Hartnett singled out the Roundhill Magnificent Seven ETF remaining above its 200-day moving average around $65, and AUD/JPY preserving support at 110, as the conditions that would keep investors inclined to buy dips. In his note, he framed those levels as the line between rotation and retreat in market behavior.
He acknowledged that tighter financial conditions are removing leverage from markets and that speculative excess has already been pared back in some areas - for example, Korean small-cap technology stocks, which have fallen 36% over the past eight weeks. Hartnett described those moves as rotation activity rather than wholesale withdrawal from risk assets.

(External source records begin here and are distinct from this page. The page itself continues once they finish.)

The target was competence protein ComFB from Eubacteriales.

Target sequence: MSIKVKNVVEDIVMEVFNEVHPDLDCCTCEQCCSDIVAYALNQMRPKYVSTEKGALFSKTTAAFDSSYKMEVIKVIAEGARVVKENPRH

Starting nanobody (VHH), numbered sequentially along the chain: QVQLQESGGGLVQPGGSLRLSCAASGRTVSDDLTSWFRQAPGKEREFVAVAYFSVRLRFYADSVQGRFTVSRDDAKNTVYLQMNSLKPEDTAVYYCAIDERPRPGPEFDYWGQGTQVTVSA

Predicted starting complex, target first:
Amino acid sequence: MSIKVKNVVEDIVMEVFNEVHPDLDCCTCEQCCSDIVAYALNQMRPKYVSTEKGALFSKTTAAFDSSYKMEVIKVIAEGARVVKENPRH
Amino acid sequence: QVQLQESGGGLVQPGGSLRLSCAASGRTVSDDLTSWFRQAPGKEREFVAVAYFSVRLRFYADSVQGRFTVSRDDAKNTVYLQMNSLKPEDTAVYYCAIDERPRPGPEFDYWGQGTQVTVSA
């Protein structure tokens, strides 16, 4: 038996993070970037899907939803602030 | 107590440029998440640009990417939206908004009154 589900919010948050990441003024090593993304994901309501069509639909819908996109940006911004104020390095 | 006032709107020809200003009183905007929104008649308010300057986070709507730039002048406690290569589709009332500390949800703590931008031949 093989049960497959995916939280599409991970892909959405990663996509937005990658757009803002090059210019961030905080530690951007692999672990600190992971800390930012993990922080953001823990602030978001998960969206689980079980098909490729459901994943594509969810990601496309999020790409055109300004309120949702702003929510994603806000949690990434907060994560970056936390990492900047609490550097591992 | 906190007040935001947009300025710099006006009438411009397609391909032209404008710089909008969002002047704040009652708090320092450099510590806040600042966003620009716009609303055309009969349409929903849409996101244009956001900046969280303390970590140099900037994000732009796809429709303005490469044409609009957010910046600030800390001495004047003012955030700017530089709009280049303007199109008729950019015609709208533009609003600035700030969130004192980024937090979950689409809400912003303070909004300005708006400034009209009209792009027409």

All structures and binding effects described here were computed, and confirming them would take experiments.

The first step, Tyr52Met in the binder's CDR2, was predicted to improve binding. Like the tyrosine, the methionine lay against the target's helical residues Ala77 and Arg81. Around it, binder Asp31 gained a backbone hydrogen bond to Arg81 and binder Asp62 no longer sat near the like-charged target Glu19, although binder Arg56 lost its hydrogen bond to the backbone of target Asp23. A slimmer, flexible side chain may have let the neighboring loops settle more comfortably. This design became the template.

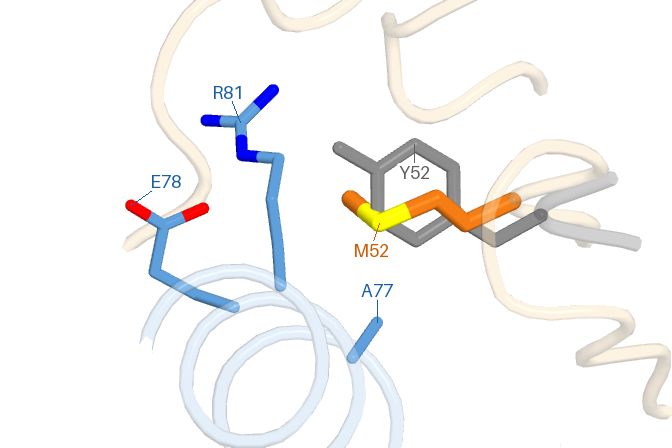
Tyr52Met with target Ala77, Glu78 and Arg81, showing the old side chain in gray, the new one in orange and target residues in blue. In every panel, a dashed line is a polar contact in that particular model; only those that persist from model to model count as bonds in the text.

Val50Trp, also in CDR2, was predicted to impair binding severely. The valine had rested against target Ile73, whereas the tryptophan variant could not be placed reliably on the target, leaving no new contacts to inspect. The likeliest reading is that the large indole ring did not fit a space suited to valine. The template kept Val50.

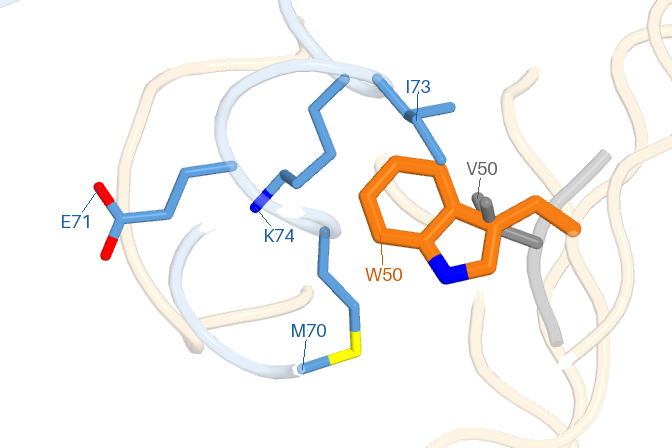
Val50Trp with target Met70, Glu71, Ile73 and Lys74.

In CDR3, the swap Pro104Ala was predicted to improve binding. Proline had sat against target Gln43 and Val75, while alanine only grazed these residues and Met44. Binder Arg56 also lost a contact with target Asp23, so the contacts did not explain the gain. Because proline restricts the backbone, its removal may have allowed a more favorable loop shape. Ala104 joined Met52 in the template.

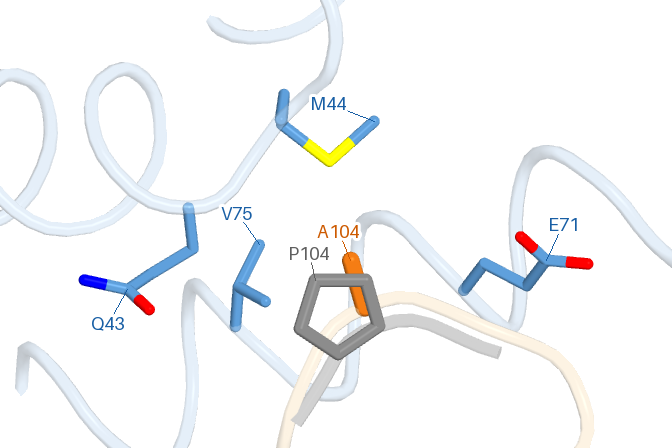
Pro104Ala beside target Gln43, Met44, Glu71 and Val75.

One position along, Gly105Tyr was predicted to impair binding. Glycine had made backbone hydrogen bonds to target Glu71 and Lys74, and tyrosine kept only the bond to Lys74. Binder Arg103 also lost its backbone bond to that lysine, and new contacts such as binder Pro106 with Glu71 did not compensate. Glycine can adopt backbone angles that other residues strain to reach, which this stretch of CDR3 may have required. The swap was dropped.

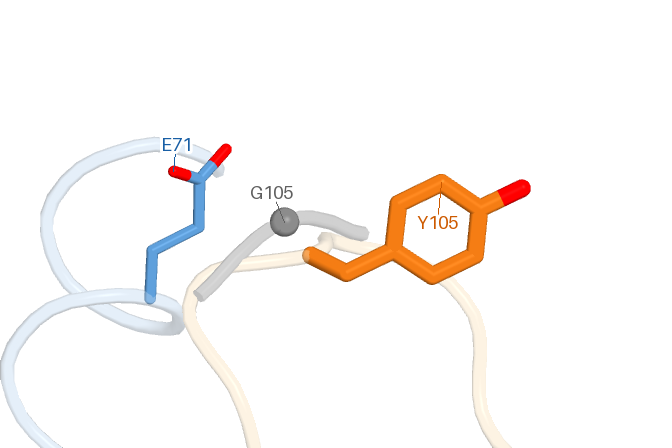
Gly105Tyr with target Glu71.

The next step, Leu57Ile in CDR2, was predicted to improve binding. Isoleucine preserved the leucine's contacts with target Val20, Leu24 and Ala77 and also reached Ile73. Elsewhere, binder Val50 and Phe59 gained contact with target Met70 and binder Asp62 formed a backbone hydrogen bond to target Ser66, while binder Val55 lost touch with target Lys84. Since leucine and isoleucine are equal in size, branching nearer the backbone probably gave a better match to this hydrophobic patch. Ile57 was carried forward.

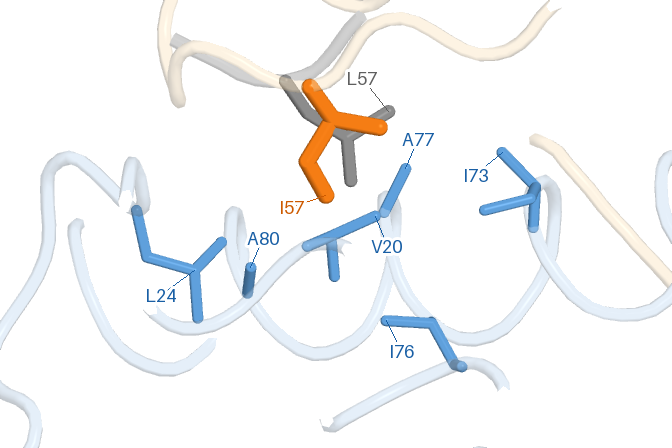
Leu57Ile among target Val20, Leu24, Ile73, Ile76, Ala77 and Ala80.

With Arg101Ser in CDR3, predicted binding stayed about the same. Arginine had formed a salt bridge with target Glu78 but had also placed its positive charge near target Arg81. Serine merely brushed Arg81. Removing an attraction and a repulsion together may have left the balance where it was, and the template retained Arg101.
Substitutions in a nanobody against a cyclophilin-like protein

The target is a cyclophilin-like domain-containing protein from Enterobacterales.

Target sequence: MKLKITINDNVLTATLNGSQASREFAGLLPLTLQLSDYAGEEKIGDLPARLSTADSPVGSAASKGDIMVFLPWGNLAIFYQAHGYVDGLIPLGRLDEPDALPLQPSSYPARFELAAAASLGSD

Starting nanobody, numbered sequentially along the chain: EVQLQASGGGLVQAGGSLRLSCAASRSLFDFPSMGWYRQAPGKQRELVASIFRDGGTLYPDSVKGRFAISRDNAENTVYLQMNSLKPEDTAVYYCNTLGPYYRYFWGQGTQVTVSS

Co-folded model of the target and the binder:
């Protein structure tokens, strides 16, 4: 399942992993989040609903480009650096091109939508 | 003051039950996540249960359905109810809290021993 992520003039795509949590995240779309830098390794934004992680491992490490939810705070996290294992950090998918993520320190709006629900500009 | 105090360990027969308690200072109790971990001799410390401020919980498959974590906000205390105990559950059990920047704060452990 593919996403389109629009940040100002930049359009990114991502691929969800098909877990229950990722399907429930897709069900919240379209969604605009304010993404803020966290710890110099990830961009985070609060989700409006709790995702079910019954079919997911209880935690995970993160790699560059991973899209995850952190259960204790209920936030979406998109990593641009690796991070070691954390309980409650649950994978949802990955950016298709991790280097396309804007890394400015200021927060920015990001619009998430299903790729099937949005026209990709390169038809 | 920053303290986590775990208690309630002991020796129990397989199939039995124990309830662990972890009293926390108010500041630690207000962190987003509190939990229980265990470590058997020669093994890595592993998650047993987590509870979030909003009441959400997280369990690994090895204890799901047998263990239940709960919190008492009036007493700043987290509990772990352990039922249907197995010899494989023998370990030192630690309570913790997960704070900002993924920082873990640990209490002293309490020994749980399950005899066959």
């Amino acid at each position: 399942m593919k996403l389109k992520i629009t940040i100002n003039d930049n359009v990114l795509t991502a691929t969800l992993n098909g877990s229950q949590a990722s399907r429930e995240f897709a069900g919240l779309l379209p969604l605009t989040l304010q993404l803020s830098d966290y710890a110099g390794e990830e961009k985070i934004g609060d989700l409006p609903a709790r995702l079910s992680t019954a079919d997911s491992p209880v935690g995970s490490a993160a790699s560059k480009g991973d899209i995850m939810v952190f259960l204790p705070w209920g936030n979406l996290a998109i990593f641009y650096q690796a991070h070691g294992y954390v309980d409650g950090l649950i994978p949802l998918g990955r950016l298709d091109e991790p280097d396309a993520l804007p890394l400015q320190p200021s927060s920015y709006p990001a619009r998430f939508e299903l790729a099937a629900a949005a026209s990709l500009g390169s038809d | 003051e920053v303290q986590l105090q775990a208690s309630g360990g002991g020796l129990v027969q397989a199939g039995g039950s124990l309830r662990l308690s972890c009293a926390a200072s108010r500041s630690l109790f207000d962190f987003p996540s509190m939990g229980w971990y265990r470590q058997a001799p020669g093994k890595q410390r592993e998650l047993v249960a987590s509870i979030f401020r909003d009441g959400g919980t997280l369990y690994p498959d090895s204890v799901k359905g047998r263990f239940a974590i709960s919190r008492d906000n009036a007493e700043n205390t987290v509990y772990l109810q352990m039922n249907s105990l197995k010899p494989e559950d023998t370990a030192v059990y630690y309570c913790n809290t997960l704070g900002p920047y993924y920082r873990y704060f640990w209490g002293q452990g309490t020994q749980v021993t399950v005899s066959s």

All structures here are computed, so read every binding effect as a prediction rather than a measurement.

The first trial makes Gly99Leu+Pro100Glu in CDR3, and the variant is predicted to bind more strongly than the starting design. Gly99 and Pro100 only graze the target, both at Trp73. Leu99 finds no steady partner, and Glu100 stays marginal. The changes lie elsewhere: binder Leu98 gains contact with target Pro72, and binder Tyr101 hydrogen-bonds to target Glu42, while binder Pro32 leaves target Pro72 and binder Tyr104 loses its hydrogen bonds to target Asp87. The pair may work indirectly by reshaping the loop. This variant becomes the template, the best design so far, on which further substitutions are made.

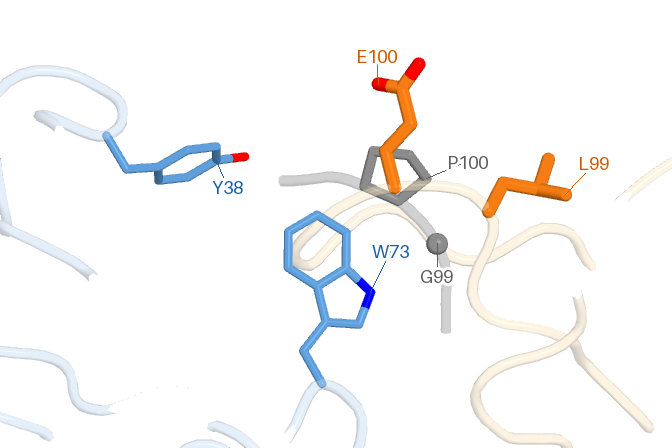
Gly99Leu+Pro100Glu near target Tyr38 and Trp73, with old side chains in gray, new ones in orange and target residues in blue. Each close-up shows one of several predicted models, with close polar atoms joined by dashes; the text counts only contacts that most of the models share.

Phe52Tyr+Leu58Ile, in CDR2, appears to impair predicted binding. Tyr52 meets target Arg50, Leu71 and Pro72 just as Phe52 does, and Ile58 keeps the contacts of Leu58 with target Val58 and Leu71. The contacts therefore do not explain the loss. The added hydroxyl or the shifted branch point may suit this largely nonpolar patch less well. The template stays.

Hartnett used the term "no consensus" to summarize the macro backdrop driving investor complacency in the first half of the year - specifically, no landing, no Fed hike, no AI capital-expenditure pullback, and no Democratic sweep in the midterms. That constellation, he wrote, helps explain why bearish positioning has been limited so far.
"Can’t buy bonds, can’t sell stocks," he noted, summarizing what he sees as the prevailing investor strategy of favoring anything but bonds. In the same context, he pointed out the rare concurrence of U.S. CPI at 4.2% and the unemployment rate at 4.2%, an unusual pairing that historically has coincided with periods preceding Fed tightening - a pattern market participants may not recall well.
Hartnett also revisited a presidential-cycle framework, observing that the current trajectory of the Trump administration could lead to just the fourth presidency since 1873 to produce four consecutive years of stock gains. He argued that this prospect makes the midterm elections "the most binary Wall Street event" for the second half of the year.
Recent flows show substantial allocations into equities and cash alongside bond purchases. Over the past week, $56.4 billion went into stocks - the fourth-largest weekly inflow of the year - while $39.5 billion flowed into cash, helping push money market fund assets to a record $7.9 trillion. Bonds received $31.3 billion in the same period.
Within equities, the technology sector attracted $18.8 billion, putting it on a pace for a record $183 billion of inflows for 2026. China equities drew $9 billion, marking their largest inflow since December. Meanwhile, BofA's Bull & Bear Indicator stood at 9.5, an extreme-bullish reading that the bank labels a "sell signal."
Implications and positioning
Hartnett's framing suggests investors are managing risk through rotation across risk assets and cash rather than through a broad exit. The two technical thresholds he emphasized - the MAGS 200-day average near $65 and AUD/JPY support at 110 - are presented as practical signals that would sustain a buy-the-dip approach.
At the same time, he cautioned indirectly that tighter financial conditions have already forced deleveraging in speculative pockets, showing how fragile extended risk appetites can be even while headline flows remain positive.
Data points and market signals in Hartnett's note were cited as presented by the strategist; the note did not introduce additional forecasts or outcomes beyond the indicators and flow figures summarized above.